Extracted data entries
[Start of section]

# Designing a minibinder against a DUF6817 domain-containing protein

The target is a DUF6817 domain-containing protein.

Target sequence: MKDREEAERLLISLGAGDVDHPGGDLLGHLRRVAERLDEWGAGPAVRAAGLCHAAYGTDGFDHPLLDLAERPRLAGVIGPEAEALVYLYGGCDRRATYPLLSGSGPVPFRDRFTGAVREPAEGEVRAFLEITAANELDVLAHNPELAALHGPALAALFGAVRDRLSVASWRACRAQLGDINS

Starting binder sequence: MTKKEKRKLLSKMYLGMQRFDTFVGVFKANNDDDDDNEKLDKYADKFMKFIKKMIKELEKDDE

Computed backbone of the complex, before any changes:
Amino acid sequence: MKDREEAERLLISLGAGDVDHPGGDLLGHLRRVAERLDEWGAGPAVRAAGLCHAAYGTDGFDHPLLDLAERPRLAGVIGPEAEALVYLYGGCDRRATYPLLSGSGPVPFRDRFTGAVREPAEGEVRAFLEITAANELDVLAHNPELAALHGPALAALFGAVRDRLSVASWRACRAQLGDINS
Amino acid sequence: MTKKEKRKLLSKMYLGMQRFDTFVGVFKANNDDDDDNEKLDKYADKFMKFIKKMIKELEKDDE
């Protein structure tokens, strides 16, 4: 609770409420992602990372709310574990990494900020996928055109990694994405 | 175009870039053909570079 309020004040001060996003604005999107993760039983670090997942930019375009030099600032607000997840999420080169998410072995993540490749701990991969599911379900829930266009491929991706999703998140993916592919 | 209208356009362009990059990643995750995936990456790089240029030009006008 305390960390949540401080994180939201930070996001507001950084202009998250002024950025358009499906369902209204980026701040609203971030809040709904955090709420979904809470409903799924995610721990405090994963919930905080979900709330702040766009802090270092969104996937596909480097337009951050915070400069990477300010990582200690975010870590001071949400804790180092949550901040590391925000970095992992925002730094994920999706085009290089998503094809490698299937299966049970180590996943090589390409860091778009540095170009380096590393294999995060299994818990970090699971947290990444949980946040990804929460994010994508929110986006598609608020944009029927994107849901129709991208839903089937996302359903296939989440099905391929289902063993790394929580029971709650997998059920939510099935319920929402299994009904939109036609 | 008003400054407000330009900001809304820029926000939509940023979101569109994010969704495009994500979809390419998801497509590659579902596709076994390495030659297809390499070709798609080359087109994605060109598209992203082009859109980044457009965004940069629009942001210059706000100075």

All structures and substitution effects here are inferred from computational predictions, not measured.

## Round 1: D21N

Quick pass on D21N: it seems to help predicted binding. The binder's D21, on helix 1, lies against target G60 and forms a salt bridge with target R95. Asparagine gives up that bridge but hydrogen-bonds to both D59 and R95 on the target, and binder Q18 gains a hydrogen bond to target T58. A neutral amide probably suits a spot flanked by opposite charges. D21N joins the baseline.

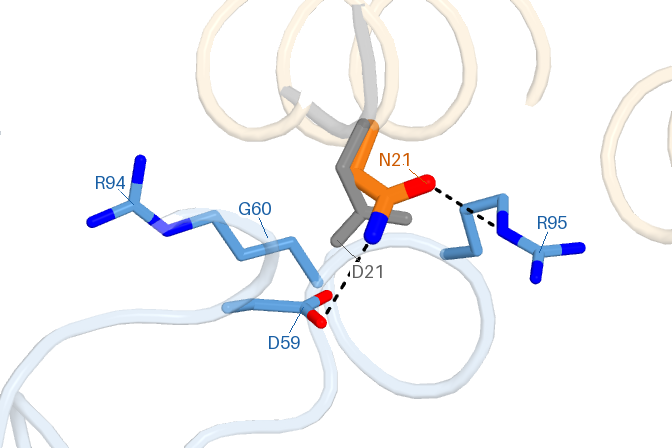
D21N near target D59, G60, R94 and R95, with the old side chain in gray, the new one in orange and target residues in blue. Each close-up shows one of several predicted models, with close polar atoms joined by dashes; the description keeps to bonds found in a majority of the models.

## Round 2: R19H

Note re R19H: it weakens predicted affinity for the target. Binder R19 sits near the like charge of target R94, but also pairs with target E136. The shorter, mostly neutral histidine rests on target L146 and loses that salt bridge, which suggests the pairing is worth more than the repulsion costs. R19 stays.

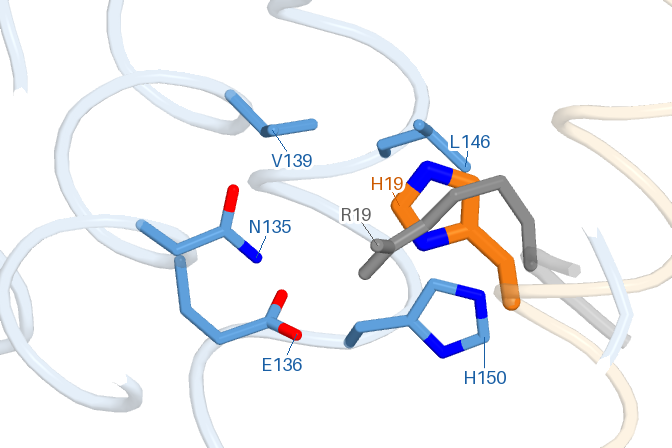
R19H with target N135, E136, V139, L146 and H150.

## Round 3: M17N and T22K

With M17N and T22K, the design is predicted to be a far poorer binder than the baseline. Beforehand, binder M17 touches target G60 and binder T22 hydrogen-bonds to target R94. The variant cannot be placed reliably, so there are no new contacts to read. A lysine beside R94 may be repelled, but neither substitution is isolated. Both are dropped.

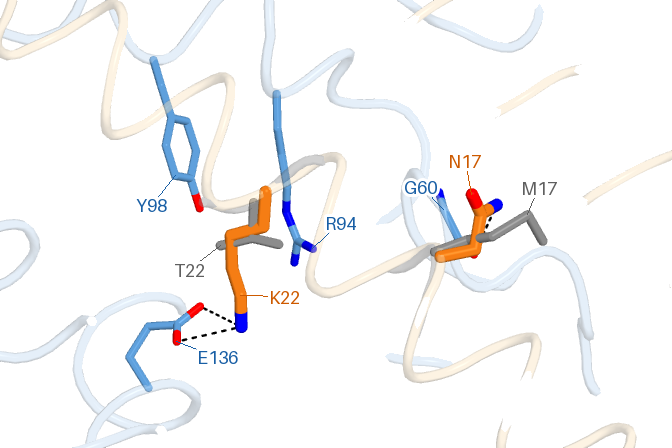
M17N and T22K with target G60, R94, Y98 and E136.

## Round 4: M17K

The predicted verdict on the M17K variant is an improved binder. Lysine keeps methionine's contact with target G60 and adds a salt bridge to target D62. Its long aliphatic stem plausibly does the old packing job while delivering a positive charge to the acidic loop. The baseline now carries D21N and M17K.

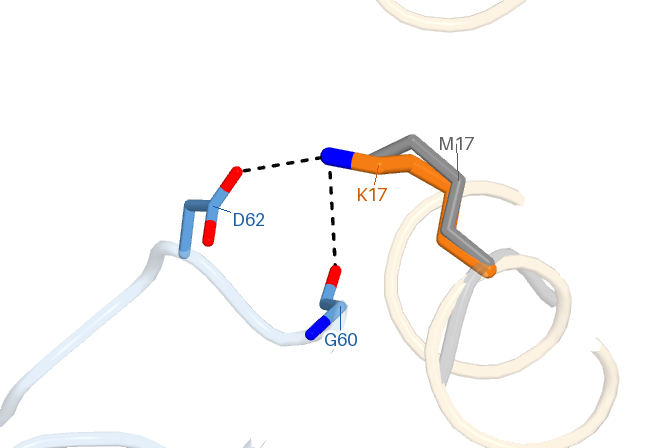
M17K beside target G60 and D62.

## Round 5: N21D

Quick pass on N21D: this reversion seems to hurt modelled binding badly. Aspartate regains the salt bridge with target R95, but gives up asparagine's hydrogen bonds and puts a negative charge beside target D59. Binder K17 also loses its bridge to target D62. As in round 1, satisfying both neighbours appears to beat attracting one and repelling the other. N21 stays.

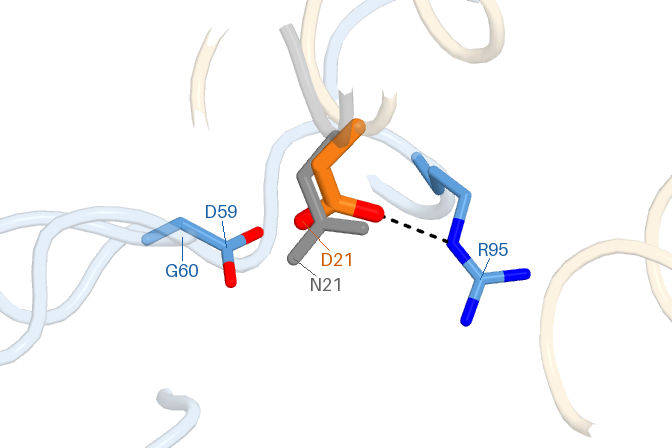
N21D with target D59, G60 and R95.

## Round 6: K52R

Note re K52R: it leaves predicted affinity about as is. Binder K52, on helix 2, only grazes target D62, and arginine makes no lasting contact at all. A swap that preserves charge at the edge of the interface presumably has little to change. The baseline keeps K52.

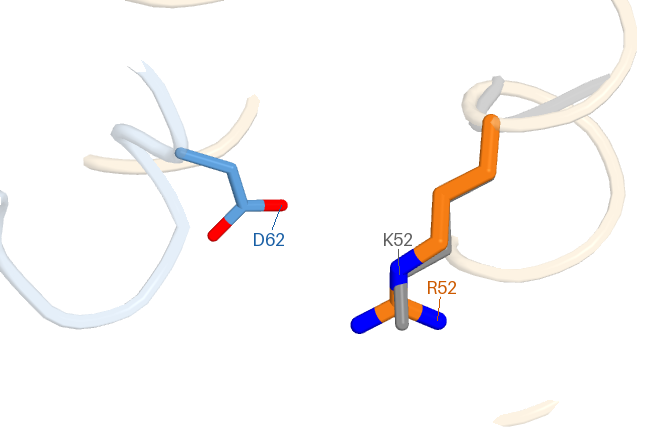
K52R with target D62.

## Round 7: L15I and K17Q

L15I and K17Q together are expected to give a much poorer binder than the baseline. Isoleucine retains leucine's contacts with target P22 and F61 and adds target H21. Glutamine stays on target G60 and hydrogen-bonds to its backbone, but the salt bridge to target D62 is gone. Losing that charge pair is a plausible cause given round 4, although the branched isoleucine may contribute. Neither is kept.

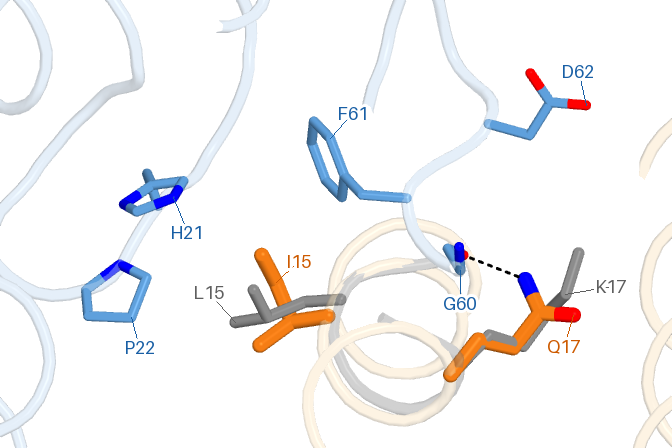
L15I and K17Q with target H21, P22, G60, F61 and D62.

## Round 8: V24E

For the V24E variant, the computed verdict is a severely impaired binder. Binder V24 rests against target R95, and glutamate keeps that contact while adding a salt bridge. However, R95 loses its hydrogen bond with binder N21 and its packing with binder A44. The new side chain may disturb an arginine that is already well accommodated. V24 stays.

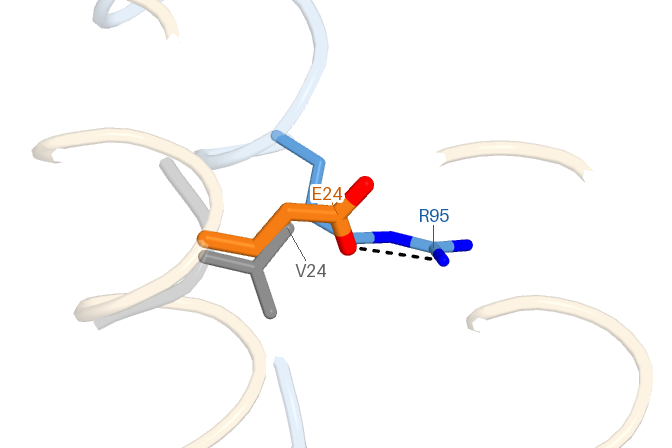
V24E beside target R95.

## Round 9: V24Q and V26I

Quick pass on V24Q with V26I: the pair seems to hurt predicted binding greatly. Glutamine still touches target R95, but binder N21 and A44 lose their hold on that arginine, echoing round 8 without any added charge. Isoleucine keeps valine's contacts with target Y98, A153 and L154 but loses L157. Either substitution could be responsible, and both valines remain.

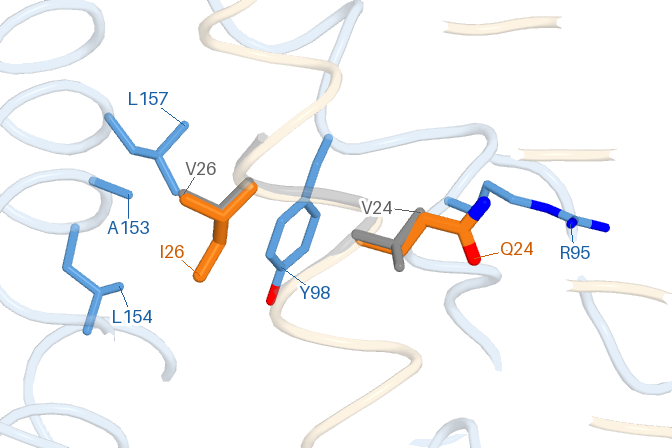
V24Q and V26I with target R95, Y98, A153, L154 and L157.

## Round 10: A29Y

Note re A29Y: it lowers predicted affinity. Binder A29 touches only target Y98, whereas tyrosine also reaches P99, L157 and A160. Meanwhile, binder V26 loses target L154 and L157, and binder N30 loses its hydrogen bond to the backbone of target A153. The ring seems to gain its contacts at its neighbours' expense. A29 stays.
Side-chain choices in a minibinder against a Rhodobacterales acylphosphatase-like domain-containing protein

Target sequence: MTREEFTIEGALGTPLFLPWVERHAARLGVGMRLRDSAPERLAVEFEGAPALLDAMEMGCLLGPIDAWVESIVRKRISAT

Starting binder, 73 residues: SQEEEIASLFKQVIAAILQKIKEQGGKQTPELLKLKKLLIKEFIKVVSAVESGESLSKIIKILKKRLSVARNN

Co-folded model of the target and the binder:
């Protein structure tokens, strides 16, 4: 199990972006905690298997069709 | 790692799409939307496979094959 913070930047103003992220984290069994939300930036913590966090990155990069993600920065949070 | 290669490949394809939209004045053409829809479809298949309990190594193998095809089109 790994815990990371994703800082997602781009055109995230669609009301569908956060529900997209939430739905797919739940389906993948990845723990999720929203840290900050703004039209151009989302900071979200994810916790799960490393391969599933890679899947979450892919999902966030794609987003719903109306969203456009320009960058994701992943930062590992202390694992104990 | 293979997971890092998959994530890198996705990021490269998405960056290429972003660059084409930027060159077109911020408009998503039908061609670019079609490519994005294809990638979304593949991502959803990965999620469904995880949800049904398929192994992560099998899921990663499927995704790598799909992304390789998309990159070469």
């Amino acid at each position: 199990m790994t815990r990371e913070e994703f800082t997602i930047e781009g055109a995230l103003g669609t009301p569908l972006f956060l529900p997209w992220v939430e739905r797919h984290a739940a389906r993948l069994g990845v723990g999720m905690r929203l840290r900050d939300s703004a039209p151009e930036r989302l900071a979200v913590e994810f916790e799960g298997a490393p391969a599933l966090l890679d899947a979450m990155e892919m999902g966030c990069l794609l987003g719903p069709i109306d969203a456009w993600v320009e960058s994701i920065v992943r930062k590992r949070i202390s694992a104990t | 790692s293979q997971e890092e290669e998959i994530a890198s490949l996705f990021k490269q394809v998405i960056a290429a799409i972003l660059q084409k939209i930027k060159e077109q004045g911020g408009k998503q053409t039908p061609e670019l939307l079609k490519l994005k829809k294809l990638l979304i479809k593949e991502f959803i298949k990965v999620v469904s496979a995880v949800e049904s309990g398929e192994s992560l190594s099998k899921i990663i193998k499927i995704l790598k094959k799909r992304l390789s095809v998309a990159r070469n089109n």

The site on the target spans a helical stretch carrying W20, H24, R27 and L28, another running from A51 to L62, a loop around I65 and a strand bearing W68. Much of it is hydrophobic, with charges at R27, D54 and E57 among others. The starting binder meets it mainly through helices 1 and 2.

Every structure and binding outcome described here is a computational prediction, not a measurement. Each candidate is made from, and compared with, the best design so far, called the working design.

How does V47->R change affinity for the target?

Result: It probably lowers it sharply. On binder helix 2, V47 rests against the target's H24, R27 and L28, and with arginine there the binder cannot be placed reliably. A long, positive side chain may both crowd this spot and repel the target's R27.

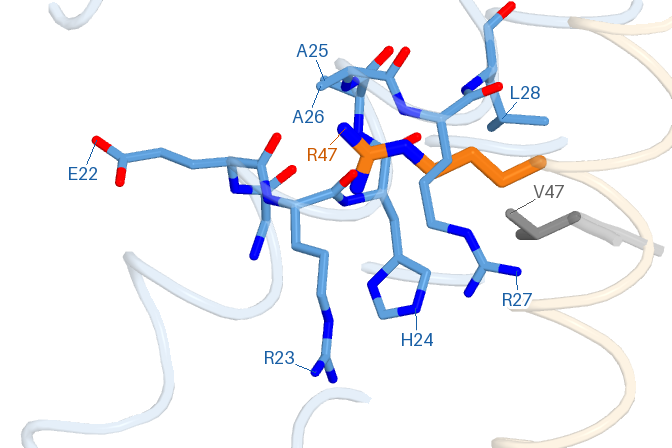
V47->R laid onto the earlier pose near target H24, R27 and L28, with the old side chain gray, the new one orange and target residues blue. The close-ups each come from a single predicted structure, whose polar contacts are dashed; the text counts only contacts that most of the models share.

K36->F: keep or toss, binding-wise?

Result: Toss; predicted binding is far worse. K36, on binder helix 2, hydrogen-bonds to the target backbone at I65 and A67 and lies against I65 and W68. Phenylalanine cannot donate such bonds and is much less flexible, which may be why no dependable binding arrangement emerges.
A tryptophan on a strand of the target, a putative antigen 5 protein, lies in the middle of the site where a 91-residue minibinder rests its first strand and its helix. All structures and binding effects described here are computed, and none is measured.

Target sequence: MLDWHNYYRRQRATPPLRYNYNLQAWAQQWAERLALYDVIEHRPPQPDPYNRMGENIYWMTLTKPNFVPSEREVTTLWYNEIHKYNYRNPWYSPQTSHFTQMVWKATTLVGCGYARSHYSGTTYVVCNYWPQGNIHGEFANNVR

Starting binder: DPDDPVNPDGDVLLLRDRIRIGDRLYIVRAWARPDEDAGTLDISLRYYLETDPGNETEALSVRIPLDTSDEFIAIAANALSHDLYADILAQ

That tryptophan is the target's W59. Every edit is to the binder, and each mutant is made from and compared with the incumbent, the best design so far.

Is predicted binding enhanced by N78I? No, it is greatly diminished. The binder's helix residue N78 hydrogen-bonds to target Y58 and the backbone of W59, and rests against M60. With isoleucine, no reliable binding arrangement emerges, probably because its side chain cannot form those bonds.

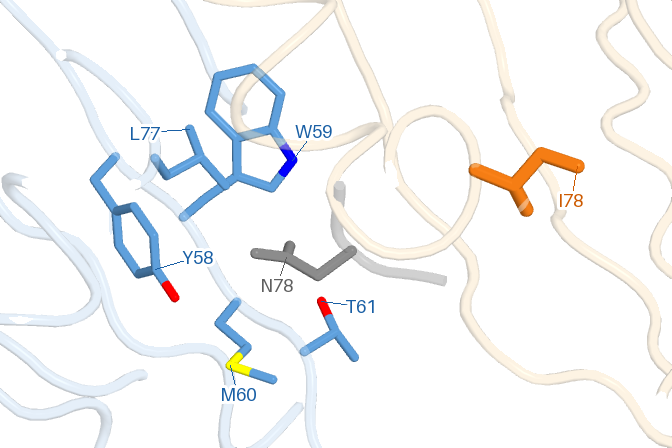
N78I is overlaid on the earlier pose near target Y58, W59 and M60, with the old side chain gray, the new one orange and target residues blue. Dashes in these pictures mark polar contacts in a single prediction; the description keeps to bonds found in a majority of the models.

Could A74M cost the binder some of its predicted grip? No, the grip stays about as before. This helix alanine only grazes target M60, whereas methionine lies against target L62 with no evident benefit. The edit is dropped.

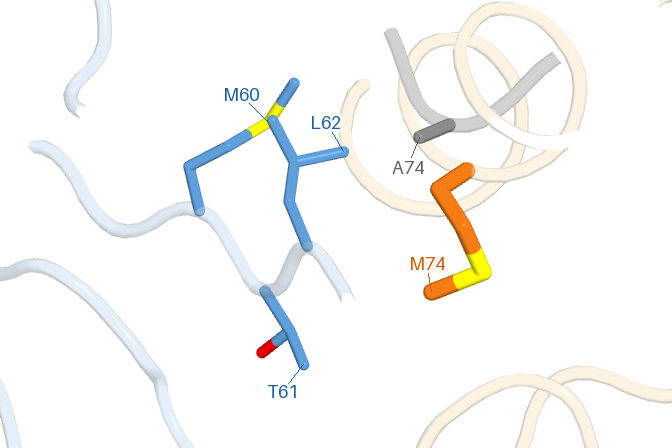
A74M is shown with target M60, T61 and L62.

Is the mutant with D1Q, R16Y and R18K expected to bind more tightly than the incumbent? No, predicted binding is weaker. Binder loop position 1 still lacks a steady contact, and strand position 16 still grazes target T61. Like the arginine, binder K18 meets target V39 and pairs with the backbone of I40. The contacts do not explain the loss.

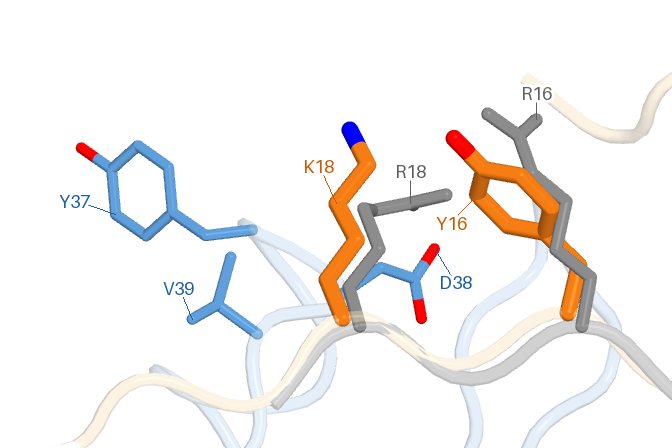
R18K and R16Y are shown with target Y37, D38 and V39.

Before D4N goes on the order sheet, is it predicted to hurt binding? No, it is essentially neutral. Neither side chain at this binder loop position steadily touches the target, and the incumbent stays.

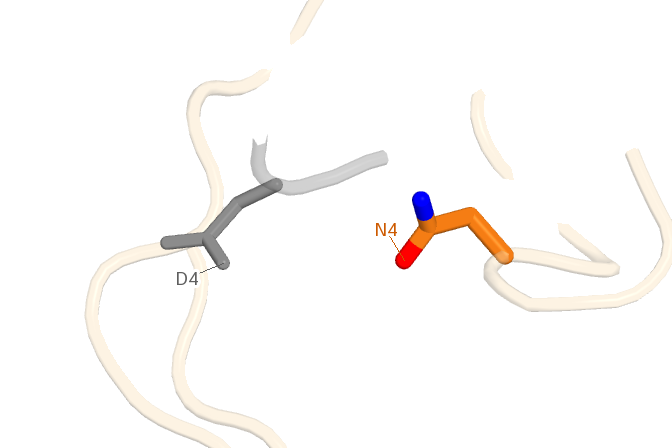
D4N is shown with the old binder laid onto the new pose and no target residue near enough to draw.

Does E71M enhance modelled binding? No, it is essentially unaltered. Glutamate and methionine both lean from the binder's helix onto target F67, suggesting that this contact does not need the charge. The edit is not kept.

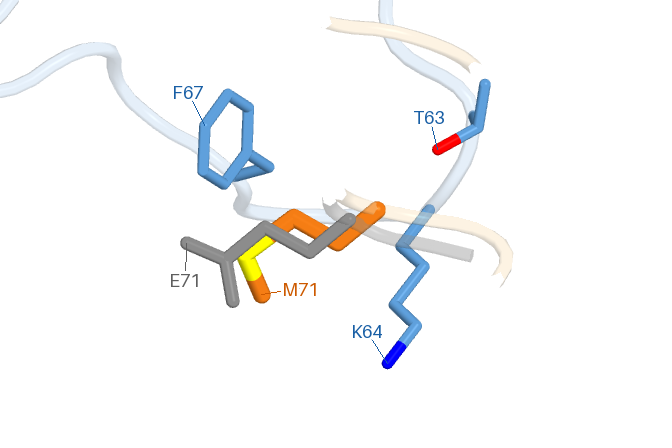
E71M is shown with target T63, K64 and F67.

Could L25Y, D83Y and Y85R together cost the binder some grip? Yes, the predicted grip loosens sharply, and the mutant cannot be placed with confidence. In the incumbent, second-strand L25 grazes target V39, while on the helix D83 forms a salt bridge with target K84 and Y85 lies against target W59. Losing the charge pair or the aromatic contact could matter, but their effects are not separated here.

[End of section]

Filter by the word "found": copy every line of the data that holds it.

Output for this exercise -
D21N near target D59, G60, R94 and R95, with the old side chain in gray, the new one in orange and target residues in blue. Each close-up shows one of several predicted models, with close polar atoms joined by dashes; the description keeps to bonds found in a majority of the models.
N78I is overlaid on the earlier pose near target Y58, W59 and M60, with the old side chain gray, the new one orange and target residues blue. Dashes in these pictures mark polar contacts in a single prediction; the description keeps to bonds found in a majority of the models.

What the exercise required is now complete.